Jego uśmiech się powiększa.Przybliża się do mnie.
-Wiesz jak słodko śpisz? - pyta i patrzy w moje oczy.
Przełykam ciężko ślinę i uśmiecham się blado.
-Dd-dzięki.
-Chodź, bo nas nie wpuszczą - mówi i całuje mnie w policzek, a następnie wychodzi z auta.
Ja również to robię.Gdy czuję świeże powietrze, na moją twarz wkrada się szeroki uśmiech.Rozglądam się i dostrzegam Justina przy bagażniku.Podchodzę do niego i krzyżuje ręce na piersiach.
-Pomóc ci?
Patrzy na mnie z uśmiechem na twarzy, a potem nagle blednie.Ja marszczę brwi nie rozumiejąc o co chodzi.On łapie mnie szybko za dłoń i otwiera mi drzwi od strony pasażera.

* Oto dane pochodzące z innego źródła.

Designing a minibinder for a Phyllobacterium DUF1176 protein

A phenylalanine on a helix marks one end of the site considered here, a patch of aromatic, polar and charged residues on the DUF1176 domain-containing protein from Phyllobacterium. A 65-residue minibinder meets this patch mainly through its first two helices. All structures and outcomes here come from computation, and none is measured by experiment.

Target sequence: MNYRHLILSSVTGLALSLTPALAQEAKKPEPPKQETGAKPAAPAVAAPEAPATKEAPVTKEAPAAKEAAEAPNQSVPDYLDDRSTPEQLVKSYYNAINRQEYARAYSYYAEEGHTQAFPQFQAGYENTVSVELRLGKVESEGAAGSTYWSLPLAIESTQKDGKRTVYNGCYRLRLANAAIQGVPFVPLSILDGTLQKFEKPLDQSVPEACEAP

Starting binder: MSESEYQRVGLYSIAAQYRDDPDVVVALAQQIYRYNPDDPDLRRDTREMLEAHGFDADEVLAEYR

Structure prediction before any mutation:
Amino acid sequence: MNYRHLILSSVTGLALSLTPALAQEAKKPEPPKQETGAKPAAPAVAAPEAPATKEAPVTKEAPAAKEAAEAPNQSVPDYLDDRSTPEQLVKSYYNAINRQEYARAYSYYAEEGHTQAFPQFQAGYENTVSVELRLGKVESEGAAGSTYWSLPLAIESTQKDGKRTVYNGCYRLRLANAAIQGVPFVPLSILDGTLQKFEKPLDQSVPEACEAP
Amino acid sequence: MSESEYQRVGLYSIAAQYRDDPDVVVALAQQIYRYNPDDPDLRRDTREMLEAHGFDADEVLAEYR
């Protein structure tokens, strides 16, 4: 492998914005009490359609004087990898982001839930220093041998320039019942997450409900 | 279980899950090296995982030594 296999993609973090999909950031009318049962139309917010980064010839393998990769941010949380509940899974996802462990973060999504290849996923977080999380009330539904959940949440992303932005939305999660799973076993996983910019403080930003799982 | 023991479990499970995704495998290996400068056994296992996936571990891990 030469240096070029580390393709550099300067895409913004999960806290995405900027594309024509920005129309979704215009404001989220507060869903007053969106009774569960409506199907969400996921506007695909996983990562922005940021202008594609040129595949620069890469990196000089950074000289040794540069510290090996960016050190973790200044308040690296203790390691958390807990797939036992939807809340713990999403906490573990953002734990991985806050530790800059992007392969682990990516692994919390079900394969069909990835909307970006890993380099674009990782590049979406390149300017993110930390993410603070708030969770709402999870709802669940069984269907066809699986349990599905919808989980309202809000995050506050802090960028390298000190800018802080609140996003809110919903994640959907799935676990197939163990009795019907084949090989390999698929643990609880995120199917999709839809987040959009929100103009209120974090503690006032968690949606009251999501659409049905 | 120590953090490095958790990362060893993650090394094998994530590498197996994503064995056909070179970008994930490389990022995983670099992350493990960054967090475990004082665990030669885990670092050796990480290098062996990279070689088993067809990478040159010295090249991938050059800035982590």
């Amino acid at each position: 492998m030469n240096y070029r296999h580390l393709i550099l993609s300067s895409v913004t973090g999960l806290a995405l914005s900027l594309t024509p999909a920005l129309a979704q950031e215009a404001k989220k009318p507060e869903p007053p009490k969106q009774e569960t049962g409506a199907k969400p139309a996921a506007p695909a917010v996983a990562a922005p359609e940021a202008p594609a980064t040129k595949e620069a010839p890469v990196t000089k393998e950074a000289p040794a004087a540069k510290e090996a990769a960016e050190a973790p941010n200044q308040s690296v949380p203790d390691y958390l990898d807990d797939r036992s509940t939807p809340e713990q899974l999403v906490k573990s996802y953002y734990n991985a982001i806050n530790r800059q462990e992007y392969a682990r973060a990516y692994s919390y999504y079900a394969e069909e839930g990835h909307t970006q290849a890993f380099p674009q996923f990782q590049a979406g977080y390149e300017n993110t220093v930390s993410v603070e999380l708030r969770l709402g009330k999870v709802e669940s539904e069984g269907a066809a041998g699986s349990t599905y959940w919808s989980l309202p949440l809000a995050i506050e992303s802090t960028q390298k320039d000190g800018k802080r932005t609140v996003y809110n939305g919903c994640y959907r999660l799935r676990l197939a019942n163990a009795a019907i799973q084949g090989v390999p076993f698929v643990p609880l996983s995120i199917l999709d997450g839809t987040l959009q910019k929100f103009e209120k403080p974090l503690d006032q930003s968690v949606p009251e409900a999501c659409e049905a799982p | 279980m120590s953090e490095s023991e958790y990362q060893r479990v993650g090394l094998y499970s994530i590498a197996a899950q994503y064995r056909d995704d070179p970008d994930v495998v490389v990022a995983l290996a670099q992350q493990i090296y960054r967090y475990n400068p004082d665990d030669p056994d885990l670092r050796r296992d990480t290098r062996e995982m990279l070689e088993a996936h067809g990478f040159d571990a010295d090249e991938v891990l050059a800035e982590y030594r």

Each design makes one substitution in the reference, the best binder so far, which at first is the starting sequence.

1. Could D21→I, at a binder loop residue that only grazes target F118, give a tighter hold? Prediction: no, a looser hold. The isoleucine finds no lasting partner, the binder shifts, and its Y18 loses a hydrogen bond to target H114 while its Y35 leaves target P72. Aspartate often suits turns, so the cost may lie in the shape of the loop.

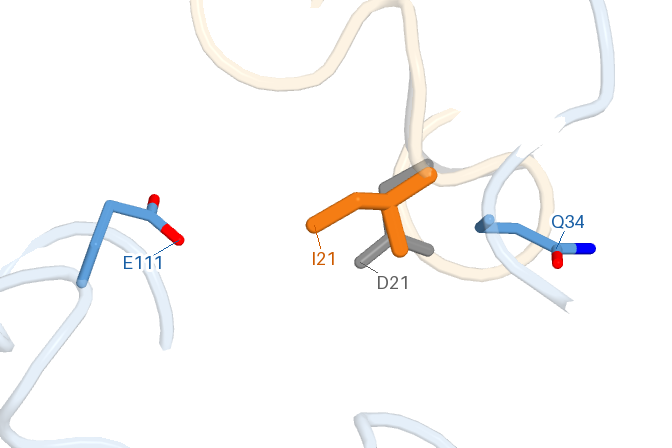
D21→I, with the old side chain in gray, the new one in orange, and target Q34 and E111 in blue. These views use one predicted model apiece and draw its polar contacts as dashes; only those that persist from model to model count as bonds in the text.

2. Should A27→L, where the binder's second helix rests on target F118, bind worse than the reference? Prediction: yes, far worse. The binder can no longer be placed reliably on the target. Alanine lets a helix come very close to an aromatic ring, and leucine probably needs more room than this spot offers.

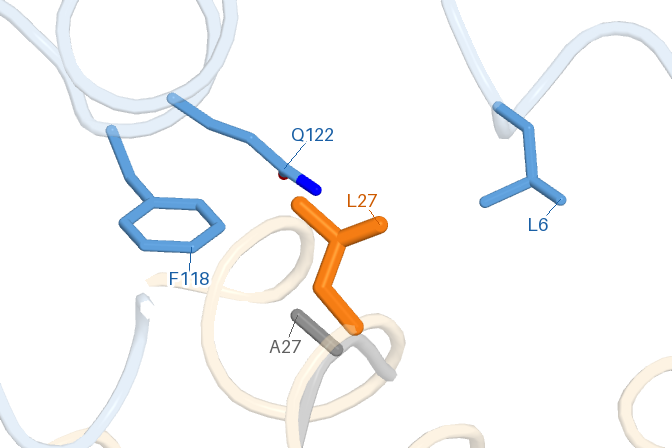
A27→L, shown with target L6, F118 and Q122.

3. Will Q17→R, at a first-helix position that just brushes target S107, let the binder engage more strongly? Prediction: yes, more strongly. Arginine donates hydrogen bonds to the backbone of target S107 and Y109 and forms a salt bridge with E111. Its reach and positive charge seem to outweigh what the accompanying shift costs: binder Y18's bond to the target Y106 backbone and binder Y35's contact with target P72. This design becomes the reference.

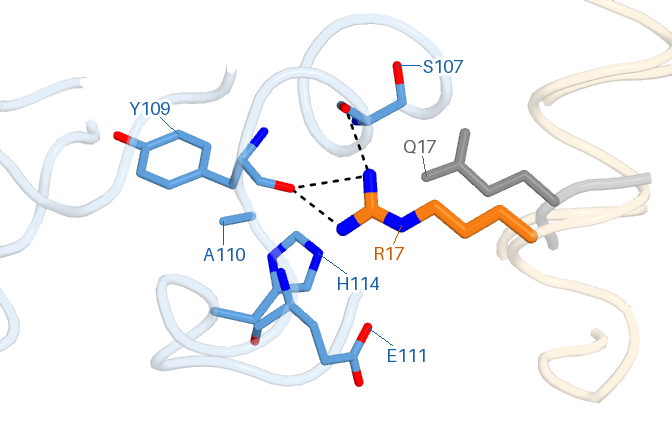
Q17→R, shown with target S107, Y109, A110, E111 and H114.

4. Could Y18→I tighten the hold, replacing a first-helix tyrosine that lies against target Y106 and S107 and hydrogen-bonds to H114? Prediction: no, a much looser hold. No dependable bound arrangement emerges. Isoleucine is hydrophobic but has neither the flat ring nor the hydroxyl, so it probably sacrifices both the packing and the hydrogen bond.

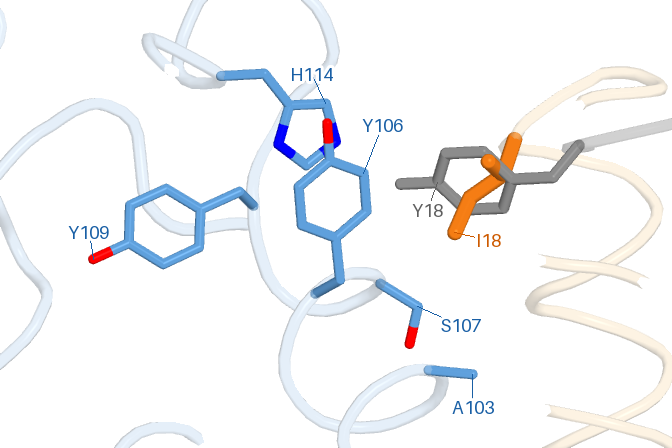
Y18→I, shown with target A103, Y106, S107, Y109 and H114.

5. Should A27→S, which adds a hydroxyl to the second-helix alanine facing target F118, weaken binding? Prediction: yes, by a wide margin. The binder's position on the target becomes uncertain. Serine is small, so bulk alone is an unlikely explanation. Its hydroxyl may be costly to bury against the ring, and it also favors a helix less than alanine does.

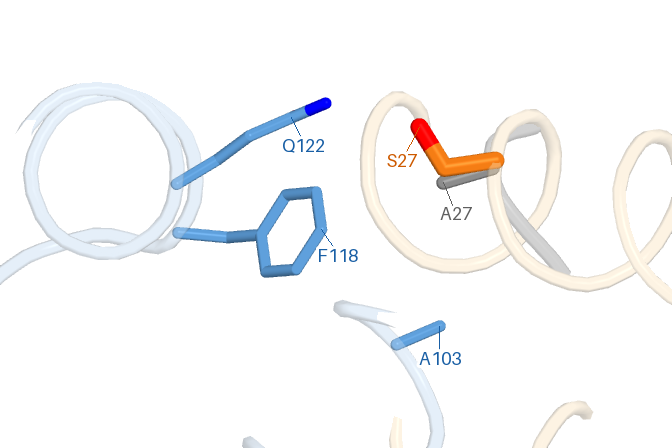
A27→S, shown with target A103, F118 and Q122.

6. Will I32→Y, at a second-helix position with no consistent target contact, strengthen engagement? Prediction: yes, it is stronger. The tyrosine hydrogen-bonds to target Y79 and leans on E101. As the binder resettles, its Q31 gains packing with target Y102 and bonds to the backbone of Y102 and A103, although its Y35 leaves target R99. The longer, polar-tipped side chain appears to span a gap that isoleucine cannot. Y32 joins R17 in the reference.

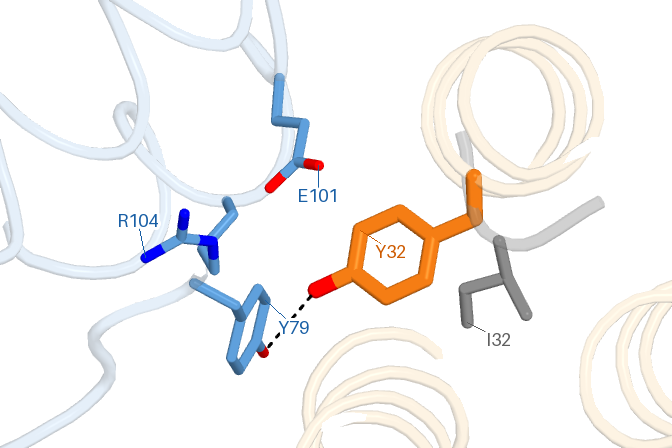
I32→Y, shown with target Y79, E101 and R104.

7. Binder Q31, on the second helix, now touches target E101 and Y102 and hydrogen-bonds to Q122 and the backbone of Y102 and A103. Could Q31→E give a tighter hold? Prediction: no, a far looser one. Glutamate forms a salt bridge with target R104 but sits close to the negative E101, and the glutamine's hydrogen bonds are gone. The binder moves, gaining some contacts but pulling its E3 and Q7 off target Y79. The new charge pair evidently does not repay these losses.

-Zapomniałaś o peruce - mówi rozgniewany.
Wchodzę do środka i szukam tej cholernej peruki.Przewracam oczami, gdy ją dostrzegam na tylnych siedzeniach.Zakładam ją i patrzę w lusterko.Poprawiam ją jeszcze i wychodzę z auta.
-Masz tutaj paszport i wszystkie swoje dokumenty - Justin podaje mi portfel, a ja go odbieram.
-Jak to..kiedy to wszystko zrobiłeś? - pytam zaskoczona.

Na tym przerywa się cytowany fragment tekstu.